We demonstrate hydrogenation as a facile method to significantly enhance the performance of BiVO4 films for photoelectrochemical water oxidation. Hydrogenation was performed for BiVO4 films by annealing them in hydrogen atmosphere at elevated temperatures between 200 and 400 °C. Hydrogen gas can reduce BiVO4 to form oxygen vacancies as well as hydrogen impurities. DFT calculation predicted that both oxygen vacancies and hydrogen impurities are shallow donors for BiVO4 with low formation energies. These defects could increase the donor densities of BiVO4 without introducing deep trap states.

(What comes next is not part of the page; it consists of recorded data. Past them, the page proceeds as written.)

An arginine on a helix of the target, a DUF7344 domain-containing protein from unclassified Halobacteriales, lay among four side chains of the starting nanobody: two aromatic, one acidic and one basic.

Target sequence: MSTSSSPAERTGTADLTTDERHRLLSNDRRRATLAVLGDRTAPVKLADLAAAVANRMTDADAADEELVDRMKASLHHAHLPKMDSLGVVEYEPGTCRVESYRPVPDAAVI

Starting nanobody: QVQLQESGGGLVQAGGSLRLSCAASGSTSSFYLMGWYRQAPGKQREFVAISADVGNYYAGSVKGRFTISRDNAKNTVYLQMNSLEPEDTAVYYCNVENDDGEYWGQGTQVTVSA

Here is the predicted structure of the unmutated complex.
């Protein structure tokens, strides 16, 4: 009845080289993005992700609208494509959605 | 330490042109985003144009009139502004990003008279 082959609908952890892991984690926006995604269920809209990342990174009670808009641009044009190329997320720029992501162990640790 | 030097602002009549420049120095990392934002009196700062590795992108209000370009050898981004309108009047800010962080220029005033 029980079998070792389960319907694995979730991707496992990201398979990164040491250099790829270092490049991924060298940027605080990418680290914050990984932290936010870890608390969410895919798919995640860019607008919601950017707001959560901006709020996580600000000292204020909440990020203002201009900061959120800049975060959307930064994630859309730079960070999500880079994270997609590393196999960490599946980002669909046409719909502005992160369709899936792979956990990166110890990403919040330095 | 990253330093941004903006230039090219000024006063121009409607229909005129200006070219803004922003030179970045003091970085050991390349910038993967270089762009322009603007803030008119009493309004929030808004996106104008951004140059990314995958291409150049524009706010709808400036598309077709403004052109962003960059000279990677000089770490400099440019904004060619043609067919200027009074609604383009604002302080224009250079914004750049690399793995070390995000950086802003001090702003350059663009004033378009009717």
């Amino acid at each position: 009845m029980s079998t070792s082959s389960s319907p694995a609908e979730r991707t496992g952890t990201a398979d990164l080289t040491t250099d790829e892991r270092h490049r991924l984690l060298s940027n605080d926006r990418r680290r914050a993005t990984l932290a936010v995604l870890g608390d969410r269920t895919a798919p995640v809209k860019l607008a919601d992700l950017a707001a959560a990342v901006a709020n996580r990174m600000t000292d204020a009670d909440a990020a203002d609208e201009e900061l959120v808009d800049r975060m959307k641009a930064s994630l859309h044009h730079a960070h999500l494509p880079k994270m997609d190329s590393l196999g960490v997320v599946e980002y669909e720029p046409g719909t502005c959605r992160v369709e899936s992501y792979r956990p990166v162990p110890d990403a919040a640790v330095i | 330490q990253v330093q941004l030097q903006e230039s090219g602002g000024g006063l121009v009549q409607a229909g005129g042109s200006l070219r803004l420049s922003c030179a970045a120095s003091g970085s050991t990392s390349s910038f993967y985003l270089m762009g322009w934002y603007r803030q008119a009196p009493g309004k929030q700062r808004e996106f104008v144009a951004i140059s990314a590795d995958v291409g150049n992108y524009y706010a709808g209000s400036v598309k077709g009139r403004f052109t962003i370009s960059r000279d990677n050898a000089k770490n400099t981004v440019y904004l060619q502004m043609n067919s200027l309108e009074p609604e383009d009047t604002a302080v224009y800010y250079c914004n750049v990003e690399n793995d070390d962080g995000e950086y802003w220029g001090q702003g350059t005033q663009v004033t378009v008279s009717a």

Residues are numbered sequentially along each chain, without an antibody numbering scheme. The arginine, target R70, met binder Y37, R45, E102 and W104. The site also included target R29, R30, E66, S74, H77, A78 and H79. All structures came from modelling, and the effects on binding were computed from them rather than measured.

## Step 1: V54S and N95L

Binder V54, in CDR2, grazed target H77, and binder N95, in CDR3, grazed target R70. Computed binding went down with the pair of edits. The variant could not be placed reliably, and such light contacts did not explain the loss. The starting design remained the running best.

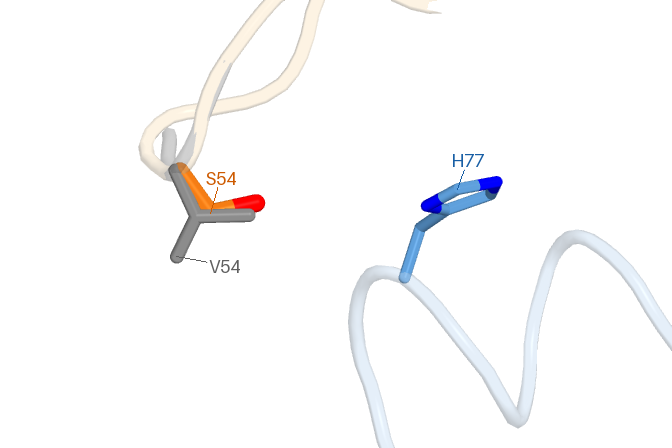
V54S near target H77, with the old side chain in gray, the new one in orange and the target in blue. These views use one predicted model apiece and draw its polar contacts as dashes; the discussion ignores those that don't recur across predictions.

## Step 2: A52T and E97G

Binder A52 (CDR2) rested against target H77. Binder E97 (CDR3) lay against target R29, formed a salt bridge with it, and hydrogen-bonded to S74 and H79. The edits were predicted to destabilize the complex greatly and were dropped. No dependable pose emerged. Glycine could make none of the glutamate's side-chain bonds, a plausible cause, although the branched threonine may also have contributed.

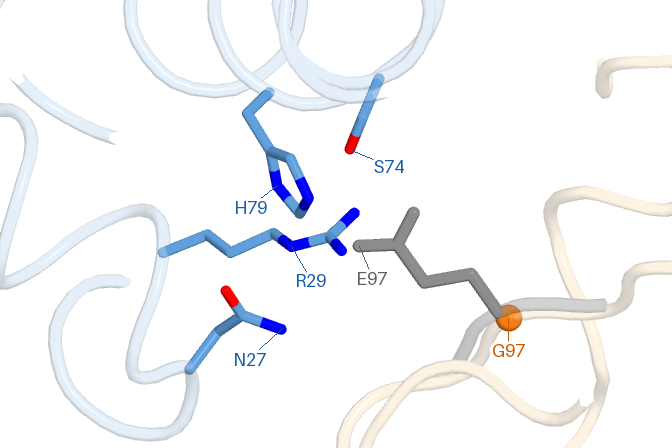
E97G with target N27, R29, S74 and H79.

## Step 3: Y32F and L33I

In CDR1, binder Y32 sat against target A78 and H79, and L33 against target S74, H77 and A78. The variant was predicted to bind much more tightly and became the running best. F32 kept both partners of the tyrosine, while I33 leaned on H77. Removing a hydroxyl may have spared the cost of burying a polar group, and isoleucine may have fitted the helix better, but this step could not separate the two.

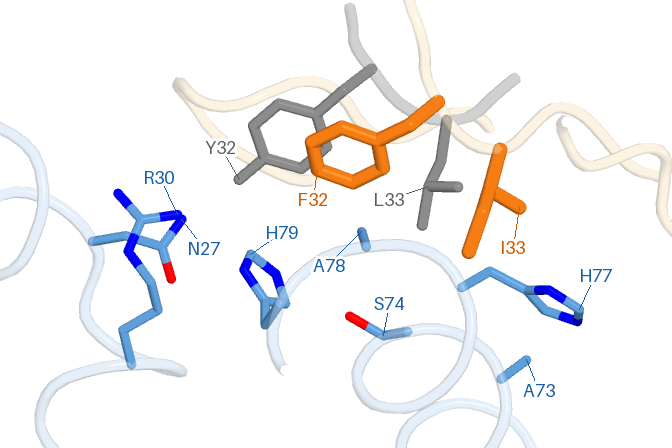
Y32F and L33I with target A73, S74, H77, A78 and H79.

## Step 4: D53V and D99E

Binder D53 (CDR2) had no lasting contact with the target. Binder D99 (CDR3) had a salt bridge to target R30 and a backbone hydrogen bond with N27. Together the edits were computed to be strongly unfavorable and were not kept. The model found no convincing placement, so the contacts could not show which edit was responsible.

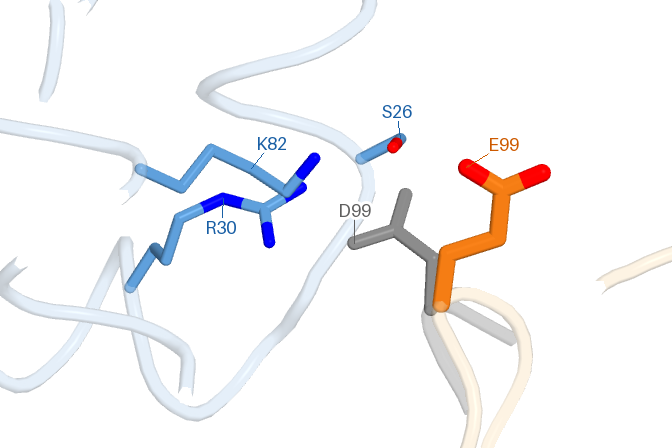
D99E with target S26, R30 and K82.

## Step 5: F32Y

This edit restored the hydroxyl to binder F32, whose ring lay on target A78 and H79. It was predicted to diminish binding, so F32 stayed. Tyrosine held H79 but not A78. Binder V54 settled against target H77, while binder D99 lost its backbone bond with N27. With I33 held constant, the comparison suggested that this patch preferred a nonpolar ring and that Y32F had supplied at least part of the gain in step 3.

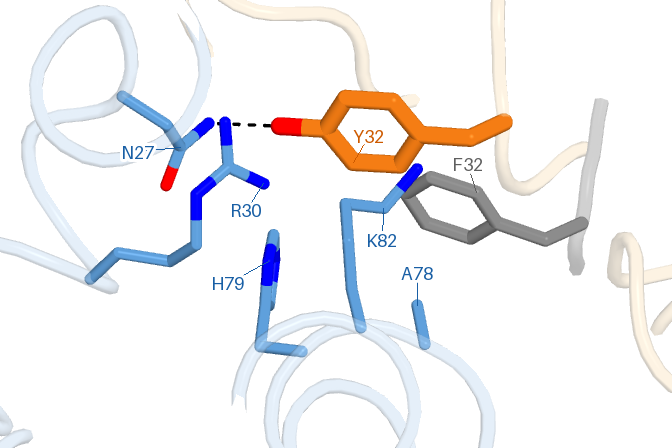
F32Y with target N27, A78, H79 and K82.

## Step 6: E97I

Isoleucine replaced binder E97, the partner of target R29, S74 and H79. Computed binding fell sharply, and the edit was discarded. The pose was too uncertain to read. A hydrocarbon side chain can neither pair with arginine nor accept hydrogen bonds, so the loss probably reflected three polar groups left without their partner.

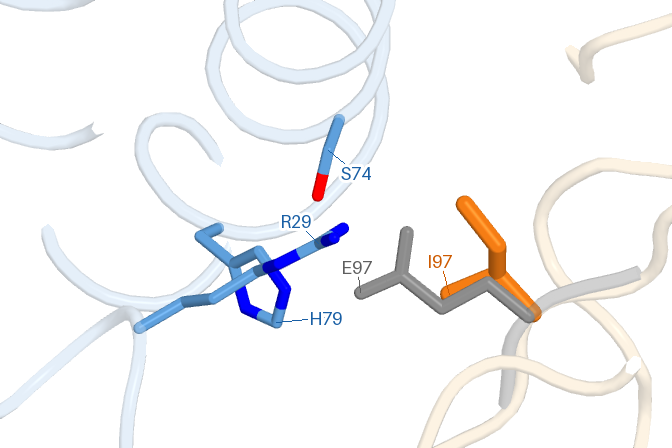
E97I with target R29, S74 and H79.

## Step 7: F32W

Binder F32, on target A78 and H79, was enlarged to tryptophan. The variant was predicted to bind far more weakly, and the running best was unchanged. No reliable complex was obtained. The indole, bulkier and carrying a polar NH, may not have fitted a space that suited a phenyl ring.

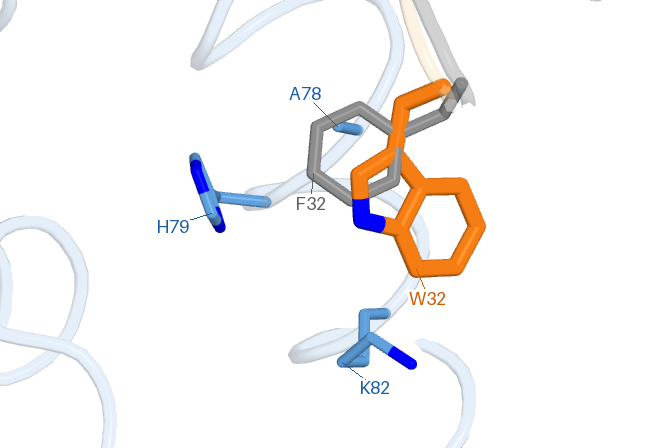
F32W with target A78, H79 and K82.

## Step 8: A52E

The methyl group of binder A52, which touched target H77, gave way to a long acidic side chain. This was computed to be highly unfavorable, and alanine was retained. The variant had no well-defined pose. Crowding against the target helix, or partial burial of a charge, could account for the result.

Electrochemical impedance measurements showed that the donor densities of BiVO4 films were significantly enhanced upon hydrogenation. Hydrogen-treated BiVO4 (H-BiVO4) photoanodes achieved a maximum photocurrent density of 3.5 mA/cm2 at 1.0 V vs Ag/AgCl, which is 1 order of magnitude higher than that of air-annealed BiVO4 obtained at the same potential. The enhanced photoactivities were attributed to increased donor densities of H-BiVO4, which facilitates the charge transport and collection.